Geçenlerde izlediğim Michael Pollan’nın aynı isimli kitabından yapılan IN DEFENCE OF FOOD adlı belgeselin bir yerinde anne sütü ile ilgili çarpıcı bir bölüm vardı. Diyordu ki anne sütü gerçeği de gösteriyor ki ‘DOĞA BİZİM İÇİN EN İYİSİNİ BİLİYOR!”
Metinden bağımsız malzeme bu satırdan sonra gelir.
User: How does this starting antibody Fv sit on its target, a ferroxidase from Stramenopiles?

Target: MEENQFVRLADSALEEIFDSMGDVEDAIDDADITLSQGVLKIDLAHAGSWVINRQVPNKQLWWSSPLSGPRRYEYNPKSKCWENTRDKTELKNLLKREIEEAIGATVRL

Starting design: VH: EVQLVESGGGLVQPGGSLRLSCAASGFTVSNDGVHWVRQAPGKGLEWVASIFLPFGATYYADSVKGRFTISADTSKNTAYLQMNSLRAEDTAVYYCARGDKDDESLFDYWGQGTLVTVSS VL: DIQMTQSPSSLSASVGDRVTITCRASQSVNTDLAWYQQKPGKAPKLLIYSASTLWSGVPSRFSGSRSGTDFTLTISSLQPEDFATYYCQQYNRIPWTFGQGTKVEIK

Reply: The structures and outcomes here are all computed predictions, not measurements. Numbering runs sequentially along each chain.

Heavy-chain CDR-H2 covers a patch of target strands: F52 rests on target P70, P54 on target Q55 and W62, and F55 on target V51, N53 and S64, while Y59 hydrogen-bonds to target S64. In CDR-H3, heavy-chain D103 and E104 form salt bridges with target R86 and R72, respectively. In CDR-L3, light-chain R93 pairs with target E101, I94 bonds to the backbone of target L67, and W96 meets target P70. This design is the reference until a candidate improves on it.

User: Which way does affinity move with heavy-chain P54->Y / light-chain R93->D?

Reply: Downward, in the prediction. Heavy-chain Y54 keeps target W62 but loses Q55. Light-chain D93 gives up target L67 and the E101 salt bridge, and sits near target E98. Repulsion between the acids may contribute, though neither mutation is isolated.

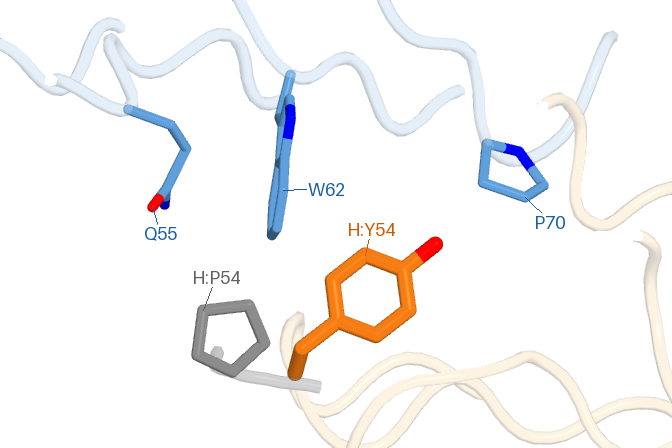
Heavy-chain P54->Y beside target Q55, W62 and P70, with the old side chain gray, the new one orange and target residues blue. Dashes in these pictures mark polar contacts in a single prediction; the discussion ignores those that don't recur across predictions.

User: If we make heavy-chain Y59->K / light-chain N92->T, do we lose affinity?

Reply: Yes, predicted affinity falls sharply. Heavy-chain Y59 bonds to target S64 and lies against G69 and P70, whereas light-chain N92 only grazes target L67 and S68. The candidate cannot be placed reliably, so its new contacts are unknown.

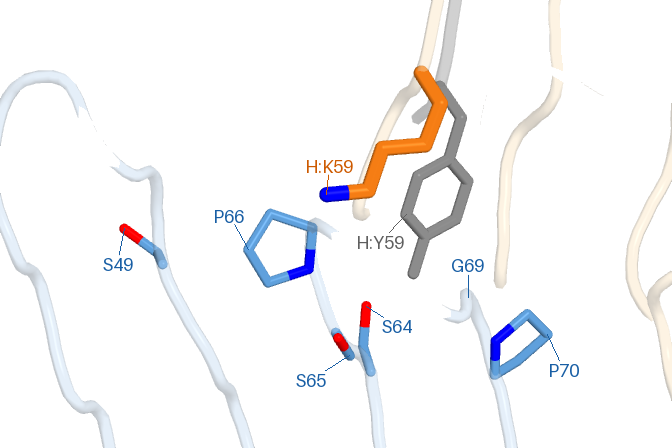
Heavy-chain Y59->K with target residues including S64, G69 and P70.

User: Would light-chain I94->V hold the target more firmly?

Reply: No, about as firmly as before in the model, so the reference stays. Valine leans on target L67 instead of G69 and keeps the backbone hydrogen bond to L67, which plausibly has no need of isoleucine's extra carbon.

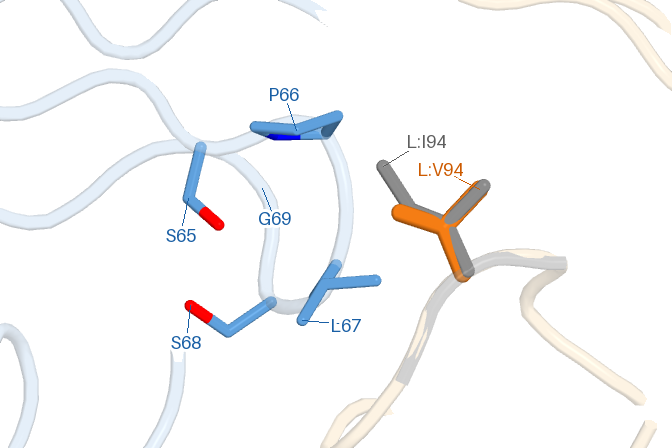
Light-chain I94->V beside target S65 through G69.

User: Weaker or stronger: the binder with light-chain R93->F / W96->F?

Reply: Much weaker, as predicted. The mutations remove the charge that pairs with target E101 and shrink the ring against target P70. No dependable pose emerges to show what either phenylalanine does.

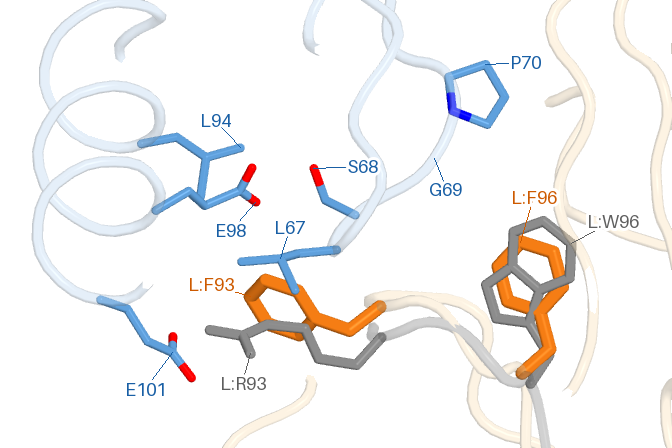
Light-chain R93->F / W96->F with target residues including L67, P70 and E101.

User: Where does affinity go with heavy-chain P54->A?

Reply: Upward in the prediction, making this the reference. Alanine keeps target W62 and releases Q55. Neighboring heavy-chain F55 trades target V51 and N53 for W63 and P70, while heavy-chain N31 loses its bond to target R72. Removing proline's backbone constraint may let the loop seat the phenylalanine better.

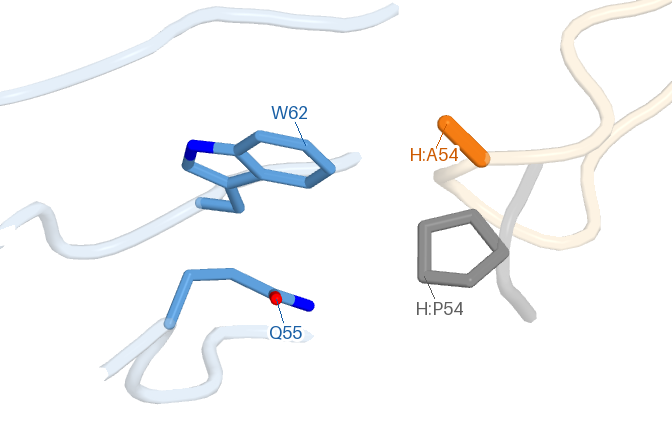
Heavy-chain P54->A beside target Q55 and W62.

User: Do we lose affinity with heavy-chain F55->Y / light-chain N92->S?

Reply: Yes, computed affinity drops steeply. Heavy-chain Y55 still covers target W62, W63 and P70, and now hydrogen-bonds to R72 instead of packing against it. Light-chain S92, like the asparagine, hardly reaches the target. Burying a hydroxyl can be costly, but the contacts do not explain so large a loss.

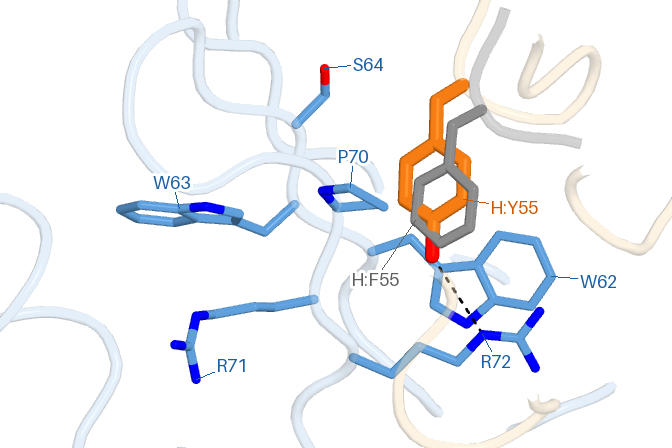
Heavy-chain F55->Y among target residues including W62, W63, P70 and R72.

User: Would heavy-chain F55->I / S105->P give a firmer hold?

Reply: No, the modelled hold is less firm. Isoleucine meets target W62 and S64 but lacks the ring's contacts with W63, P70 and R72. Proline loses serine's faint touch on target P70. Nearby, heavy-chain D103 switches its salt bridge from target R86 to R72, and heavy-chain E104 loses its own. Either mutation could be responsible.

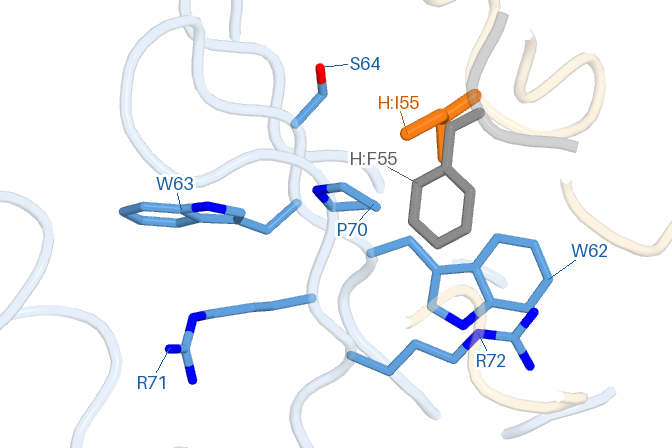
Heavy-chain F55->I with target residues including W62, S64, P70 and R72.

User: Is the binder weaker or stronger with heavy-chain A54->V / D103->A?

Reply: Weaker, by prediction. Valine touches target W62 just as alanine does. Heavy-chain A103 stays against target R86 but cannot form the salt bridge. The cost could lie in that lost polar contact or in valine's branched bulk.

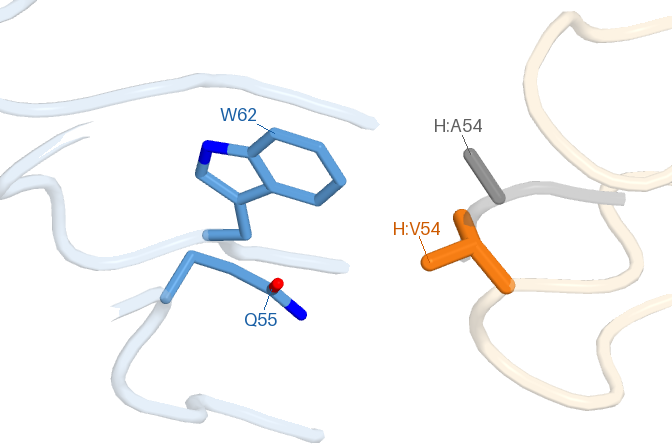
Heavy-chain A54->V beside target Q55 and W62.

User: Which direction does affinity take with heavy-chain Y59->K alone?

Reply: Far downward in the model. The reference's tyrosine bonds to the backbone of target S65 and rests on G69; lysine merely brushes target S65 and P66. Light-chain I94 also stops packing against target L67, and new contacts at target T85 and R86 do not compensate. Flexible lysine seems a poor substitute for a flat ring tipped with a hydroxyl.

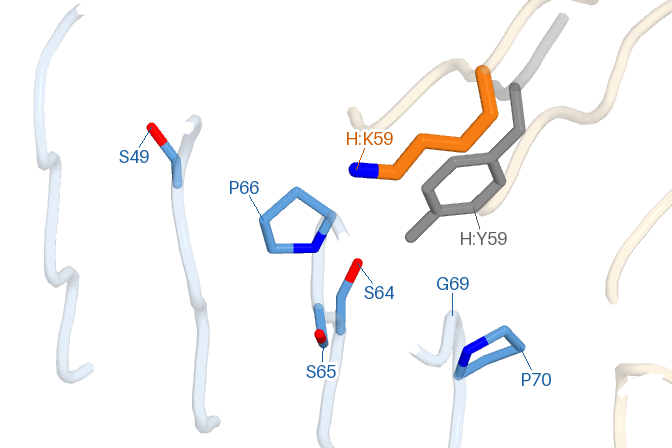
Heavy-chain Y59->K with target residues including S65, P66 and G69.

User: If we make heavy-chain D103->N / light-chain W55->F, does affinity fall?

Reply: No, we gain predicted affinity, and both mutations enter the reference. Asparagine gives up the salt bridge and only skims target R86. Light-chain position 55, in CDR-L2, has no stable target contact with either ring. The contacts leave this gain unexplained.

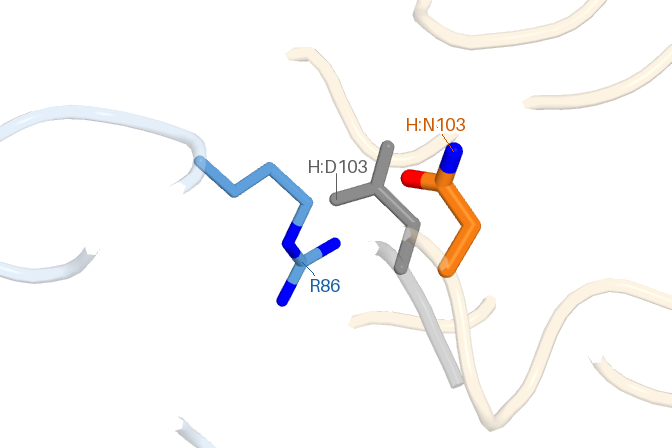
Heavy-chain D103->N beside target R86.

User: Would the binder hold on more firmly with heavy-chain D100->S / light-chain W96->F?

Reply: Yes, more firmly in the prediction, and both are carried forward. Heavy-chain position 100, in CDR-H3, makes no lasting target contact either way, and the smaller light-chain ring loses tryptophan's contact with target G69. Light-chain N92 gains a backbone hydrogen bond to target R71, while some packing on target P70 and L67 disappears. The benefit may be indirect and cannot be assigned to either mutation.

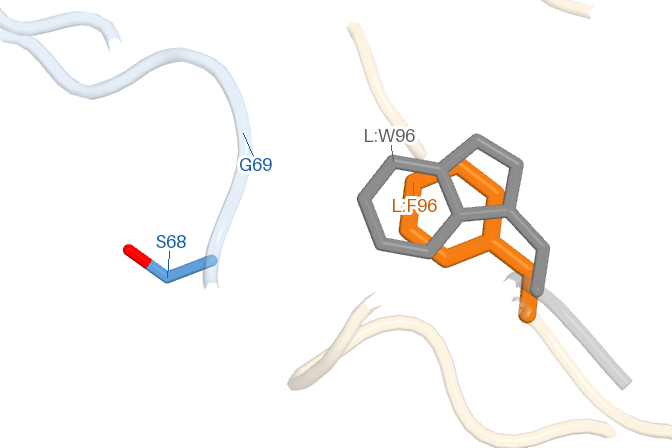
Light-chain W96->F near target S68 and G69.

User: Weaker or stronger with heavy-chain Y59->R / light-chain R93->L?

Hayatın Başlangıcı: Bebeklik ☀️?☀️
Anne sütü bebeğin ihtiyacı olan tüm vitamin ve mineralleri içeren mucize bir içecek. Bilim insanları anne sütünün büyüyen bebeğin ihtiyaçlarını karşılayacak biçimde zaman içinde değişime uğradığını keşfetmişler. Örneğin ‘colostrum’ olarak adlandırılan sarı renkli ‘ilk süt’ (altın süt de deniliyor) proteinden zengin ve şekeri düşük şut. Anneden bebeğe geçen colostrum bebeği bakteri ve enfeksiyonlara karşı koruyan ‘antikorlar’ ile yüklü. Bebeklere ilk aylarda D vitamini damlası verilmesinin nedeni de anne sütünde eksik olan tek vitaminin D olmasıymış (healthline.com)?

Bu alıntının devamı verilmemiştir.